Pihaknya, Menteri Kelautan dan Perikanan, Capt. KP No 98 tentang produktivitas kapal penangkap ikan tahun 2021, sebelumnya mengkaji aturan tersebut.

“Kemarin maksimal (alat tangkap) long line dan mancing cumi bisa mencapai 400 dan 500 persen. Ini yang terbesar. Sekarang sudah meningkat menjadi 104 persen. Kenapa mahal, karena pada 2010 harga cumi-cumi hanya Rp. Saat ini nilainya kurang dari 100 persen, kecuali cumi-cumi dan alat tangkap rawai, yang kini diterima oleh para pelaku usaha.

Baca Selengkapnya: 1 Kolam Pengembangan Udang Bisa Menghasilkan $40 Juta, Ayo Dicoba

IKLAN. Menurut PP No. 85 Tahun 2021, PNBP dibagi menjadi tiga kategori: pra produksi, pasca produksi, dan pemutusan kontrak.

Untuk sistem pasca produksi sendiri, menurut dia, untuk menggantikan sistem pra produksi, akan diterapkan secara penuh pada awal tahun anggaran 2023.

Sementara itu, strategi masih dalam proses finalisasi.

Zeini menegaskan, kapal penangkap ikan di bawah 30 GT bisa menahan lebih dari 12 mil di bawah izin KKP sesuai PP 85/2021. Sedangkan kapal dengan ukuran yang sama di bawah 12 mil tidak dikenakan PNP dan memiliki izin dari pemerintah setempat.

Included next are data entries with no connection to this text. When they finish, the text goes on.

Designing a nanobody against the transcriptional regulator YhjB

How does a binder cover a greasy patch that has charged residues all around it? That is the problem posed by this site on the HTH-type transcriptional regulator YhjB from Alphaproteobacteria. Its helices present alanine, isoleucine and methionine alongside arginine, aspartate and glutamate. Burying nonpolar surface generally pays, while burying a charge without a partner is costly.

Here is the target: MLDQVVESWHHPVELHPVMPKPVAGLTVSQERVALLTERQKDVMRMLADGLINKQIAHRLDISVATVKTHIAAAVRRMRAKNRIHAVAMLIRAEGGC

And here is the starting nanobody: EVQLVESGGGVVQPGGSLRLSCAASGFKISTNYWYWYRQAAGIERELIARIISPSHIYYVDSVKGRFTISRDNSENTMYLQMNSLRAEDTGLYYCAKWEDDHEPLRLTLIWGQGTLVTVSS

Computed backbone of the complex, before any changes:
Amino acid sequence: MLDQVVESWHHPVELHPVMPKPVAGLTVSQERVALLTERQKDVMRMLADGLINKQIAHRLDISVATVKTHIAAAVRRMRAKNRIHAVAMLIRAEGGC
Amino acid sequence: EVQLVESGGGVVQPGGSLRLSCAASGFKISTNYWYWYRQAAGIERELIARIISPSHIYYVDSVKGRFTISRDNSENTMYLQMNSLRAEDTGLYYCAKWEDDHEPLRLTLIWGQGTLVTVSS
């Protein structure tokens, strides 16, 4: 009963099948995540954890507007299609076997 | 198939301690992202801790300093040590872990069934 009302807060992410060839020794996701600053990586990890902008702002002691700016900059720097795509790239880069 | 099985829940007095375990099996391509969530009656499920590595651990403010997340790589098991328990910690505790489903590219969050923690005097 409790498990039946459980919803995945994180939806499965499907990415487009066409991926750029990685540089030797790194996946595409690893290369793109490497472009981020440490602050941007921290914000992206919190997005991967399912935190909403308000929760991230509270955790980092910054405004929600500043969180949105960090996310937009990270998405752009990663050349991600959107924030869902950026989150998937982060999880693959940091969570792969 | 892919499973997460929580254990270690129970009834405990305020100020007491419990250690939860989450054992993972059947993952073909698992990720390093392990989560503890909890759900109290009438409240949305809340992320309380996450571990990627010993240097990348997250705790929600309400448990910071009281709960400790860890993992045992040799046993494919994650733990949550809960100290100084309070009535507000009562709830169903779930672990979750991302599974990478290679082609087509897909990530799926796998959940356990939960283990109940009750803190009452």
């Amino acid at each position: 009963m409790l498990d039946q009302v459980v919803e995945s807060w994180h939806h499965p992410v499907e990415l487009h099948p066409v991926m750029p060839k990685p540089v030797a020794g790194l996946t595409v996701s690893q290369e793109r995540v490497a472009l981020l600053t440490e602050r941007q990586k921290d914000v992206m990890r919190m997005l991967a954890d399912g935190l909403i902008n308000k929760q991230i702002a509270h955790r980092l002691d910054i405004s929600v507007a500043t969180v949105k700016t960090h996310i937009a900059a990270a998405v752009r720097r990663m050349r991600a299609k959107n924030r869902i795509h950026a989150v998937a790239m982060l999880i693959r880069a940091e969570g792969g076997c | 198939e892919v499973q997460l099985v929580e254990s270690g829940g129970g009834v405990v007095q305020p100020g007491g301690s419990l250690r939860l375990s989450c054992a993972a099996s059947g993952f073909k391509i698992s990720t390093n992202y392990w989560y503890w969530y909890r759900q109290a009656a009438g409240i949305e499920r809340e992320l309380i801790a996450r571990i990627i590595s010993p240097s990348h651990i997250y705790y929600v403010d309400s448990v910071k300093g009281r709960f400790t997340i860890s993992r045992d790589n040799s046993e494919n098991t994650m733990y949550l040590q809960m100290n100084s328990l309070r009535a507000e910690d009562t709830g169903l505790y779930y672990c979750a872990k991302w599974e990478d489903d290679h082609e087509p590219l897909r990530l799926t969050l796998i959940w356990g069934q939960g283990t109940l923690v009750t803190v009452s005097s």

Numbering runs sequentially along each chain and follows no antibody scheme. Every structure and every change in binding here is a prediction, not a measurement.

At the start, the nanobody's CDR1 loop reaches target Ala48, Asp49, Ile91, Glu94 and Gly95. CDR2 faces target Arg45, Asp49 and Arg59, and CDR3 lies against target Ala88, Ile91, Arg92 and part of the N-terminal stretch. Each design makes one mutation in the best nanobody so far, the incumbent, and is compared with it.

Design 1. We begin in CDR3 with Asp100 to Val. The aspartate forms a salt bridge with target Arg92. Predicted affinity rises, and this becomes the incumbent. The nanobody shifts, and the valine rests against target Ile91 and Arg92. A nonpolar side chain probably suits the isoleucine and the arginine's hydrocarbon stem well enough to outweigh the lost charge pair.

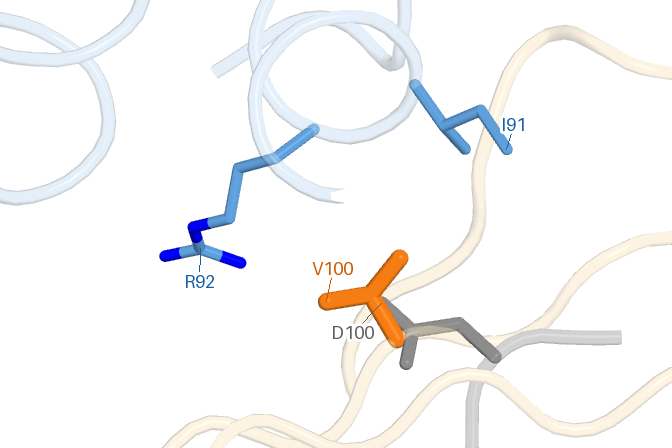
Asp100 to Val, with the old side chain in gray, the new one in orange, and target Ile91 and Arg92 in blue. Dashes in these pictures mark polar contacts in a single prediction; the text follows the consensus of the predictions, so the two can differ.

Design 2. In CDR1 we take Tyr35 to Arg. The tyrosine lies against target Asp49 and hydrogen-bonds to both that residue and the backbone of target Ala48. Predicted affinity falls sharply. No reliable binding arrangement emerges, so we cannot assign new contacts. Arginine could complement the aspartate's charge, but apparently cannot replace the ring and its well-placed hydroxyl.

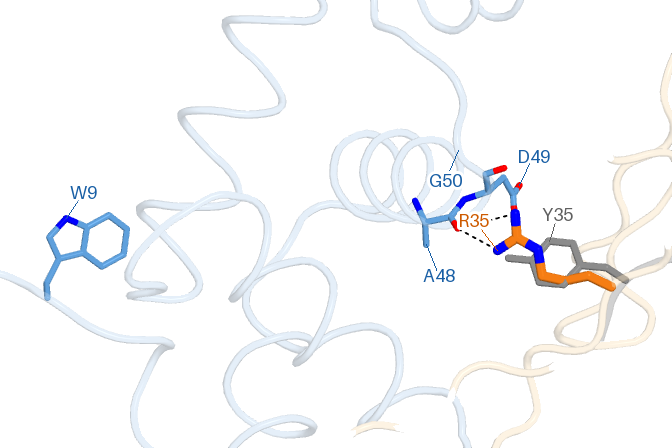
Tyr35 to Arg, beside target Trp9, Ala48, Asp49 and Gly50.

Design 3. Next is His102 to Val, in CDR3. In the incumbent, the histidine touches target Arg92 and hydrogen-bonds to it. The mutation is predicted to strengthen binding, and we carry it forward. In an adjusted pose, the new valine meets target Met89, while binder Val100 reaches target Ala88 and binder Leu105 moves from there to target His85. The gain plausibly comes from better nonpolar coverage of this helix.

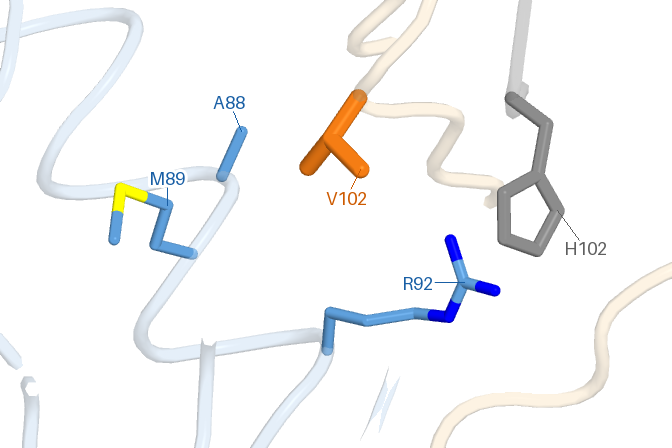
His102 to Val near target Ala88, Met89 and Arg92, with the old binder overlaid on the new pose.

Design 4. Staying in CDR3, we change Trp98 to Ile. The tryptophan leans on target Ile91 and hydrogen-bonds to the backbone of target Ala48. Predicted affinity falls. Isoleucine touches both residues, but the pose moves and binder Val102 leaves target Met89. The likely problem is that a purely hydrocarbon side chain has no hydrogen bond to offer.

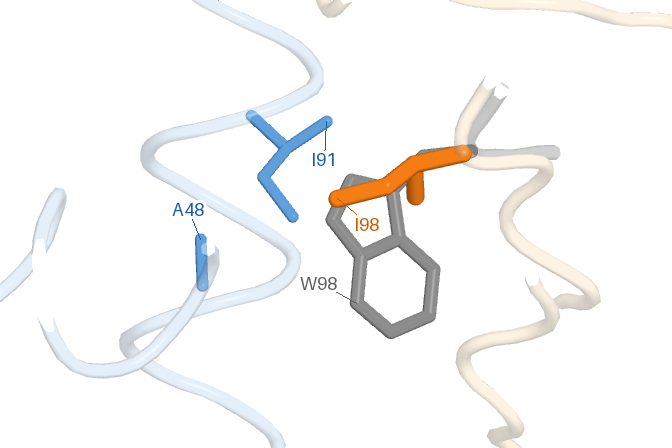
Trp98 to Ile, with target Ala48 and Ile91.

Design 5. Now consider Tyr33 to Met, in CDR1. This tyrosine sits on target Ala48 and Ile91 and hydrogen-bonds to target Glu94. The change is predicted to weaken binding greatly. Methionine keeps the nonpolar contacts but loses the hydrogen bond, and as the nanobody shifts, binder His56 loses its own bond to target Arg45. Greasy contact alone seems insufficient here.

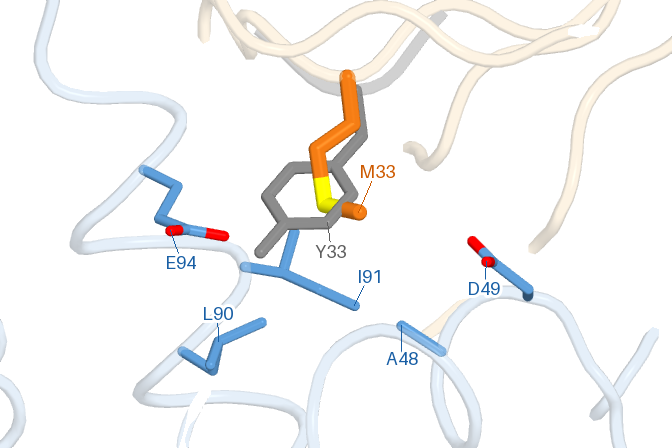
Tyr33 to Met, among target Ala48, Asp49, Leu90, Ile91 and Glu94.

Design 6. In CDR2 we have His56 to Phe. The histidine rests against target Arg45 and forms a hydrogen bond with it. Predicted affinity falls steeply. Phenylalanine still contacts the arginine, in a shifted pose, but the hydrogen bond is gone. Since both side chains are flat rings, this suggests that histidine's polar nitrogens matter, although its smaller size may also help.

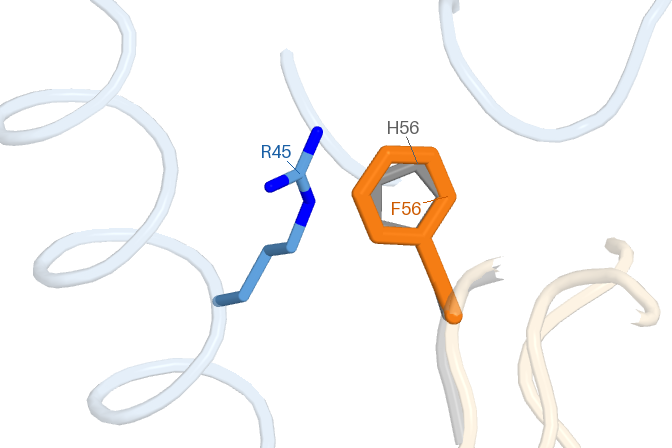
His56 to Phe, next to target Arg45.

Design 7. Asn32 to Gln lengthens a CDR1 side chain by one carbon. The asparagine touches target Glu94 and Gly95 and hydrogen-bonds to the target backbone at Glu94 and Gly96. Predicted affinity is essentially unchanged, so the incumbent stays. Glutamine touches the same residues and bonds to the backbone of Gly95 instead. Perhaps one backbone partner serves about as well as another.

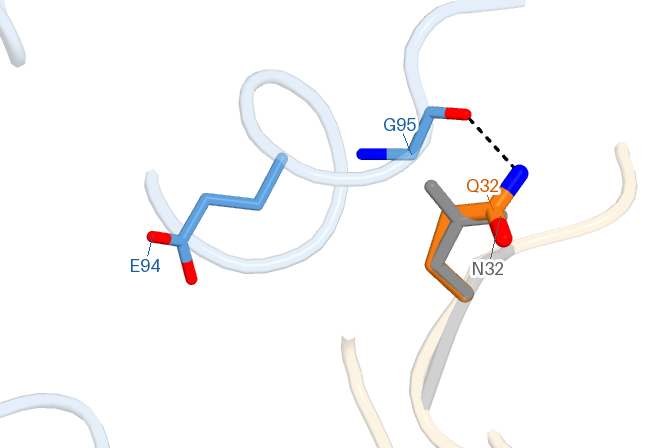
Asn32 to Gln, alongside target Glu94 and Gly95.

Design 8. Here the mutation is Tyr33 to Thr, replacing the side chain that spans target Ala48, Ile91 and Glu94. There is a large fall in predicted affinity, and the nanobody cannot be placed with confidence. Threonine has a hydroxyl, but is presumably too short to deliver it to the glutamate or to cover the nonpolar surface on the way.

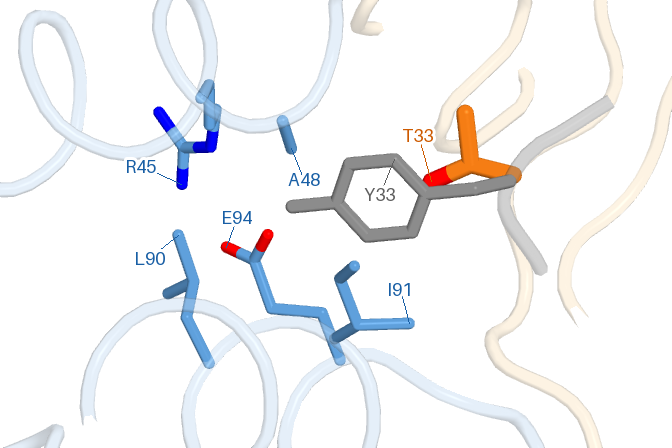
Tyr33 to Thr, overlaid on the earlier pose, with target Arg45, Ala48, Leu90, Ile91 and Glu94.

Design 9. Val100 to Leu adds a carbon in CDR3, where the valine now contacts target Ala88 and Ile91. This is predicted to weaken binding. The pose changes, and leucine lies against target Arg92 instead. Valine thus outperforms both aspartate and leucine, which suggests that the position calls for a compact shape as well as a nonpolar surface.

Sumber artikel : https://economy.okezone.com/read/2021/11/14/320/2501631/negara-berpotensi-rugi-kkp-terbitkan-aturan-baru-harga-patokan-ikan

# Bagikan informasi ini kepada teman atau kerabat Anda

Kontak Kami

Apabila ada yang ditanyakan, silahkan hubungi kami melalui kontak di bawah ini.